Le tribunal correctionnel de Paris a rendu son verdict ce jeudi 10 juin 2026 dans le procès des agresseurs de l'opposant azerbaïdjanais Mahammad Mirzali. Le chef du commando, un homme âgé de 45 ans de nationalité azerbaïdjanaise, a été condamné à trente ans de réclusion criminelle pour tentative d'assassinat en bande organisée. Les autres membres du commando ont écopé de peines allant de cinq à vingt ans de prison.
Une agression violente en plein Paris
L'agression s'était déroulée le 12 mars 2025, dans le 16e arrondissement de Paris. Mahammad Mirzali, connu pour son opposition au régime du président Ilham Aliev, avait été violemment attaqué par plusieurs hommes alors qu'il sortait de son domicile. Grièvement blessé, il avait été transporté à l'hôpital où il avait été opéré d'urgence. Les enquêteurs avaient rapidement établi que l'attaque avait été commanditée par des services secrets azerbaïdjanais, bien que le gouvernement de Bakou ait toujours nié toute implication.

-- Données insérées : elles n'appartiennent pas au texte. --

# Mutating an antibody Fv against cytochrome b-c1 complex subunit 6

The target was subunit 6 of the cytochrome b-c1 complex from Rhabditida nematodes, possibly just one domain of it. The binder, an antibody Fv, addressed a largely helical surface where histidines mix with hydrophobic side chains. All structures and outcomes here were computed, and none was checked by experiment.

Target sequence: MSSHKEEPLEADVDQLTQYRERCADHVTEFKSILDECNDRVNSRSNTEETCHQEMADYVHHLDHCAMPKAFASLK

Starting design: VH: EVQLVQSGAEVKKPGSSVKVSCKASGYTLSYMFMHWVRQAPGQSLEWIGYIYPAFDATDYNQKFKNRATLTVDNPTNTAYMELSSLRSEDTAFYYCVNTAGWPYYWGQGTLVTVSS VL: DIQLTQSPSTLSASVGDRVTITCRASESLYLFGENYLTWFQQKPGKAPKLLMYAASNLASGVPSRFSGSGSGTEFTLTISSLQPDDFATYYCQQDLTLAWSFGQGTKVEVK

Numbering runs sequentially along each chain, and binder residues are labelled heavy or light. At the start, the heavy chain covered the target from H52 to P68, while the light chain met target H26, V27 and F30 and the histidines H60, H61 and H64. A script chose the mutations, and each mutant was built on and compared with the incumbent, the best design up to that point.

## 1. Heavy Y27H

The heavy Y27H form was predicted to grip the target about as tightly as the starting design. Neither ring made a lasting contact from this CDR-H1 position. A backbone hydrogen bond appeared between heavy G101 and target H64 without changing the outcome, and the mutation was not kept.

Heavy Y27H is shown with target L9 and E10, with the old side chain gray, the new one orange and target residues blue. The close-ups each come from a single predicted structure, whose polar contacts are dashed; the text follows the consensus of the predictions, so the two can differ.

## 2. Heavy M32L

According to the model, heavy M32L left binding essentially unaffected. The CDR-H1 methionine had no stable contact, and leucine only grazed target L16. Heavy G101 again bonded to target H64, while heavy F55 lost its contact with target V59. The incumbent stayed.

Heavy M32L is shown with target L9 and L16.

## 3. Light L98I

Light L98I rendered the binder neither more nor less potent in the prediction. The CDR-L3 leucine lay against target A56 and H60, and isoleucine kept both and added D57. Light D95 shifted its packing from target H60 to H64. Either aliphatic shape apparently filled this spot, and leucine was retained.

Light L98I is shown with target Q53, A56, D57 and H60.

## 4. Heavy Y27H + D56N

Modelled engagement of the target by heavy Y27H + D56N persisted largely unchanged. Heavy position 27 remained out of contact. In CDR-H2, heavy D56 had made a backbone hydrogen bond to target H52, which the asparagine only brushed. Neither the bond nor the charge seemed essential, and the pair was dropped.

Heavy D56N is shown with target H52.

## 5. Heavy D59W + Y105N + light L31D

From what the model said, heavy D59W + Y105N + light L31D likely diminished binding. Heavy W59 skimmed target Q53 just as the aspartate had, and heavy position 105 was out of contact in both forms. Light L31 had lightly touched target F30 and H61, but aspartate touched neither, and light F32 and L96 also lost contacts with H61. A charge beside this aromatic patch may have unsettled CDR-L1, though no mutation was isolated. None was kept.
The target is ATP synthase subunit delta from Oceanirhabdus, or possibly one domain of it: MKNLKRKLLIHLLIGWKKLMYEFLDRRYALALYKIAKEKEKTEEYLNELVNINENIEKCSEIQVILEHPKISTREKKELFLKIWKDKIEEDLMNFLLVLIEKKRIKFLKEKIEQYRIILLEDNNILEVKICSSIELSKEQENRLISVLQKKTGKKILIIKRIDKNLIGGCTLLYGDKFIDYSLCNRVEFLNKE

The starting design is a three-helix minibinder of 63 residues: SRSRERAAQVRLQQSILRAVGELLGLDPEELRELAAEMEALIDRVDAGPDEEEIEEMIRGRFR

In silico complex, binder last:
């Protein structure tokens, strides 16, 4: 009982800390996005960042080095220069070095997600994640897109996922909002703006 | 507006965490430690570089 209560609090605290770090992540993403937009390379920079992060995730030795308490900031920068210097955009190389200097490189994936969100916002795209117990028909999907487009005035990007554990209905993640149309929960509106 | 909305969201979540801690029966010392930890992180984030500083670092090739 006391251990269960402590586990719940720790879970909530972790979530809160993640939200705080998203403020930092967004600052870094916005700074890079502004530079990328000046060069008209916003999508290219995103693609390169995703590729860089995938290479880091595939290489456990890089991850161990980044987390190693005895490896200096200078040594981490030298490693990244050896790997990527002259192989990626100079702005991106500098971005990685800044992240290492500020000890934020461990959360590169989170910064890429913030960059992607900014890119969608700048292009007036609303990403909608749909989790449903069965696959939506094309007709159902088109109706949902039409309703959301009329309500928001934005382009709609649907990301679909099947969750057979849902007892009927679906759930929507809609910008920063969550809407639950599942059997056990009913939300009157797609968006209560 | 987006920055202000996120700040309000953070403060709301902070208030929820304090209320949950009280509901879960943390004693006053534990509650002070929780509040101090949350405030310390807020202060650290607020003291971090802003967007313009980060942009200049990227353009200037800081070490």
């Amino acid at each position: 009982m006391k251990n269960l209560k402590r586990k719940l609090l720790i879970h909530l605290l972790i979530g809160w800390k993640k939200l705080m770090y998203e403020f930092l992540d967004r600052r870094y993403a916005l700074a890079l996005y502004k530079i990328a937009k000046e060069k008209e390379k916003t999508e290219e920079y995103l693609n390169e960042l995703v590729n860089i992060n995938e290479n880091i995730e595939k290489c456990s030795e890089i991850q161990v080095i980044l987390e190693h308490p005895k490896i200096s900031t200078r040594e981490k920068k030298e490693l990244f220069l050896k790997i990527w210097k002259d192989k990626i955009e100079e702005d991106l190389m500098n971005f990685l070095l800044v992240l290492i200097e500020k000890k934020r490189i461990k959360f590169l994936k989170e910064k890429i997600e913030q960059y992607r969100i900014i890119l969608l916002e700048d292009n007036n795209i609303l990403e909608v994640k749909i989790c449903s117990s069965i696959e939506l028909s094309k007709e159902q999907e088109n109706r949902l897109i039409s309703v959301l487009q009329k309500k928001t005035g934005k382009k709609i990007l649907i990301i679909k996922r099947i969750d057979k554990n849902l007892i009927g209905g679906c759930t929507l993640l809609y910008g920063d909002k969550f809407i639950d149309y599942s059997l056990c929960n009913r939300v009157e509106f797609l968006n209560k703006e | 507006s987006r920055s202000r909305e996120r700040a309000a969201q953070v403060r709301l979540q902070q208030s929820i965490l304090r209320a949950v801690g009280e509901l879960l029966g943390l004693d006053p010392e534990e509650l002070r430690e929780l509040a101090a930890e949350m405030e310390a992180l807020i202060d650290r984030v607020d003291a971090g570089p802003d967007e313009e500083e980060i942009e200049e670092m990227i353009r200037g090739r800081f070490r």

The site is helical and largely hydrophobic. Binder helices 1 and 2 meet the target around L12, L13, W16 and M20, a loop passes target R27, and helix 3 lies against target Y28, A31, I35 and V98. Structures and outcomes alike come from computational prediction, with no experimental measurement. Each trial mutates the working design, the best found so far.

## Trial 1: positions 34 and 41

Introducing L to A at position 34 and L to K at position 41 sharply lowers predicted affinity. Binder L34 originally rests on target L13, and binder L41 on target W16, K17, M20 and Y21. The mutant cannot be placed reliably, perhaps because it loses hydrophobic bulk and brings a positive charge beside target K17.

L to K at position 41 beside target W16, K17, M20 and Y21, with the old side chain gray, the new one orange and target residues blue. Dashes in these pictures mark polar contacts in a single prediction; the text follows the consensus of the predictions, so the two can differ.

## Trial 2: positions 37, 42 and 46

Un procès sous haute surveillance
Le procès, qui s'est tenu à Paris du 1er au 10 juin 2026, a été marqué par des mesures de sécurité renforcées. Plusieurs témoins protégés ont été entendus, et les débats ont parfois été houleux. La défense a tenté de minimiser le rôle du chef du commando, arguant qu'il n'avait fait qu'exécuter des ordres. Mais les juges ont estimé que sa responsabilité était pleinement engagée, compte tenu de son rôle central dans l'organisation de l'attaque.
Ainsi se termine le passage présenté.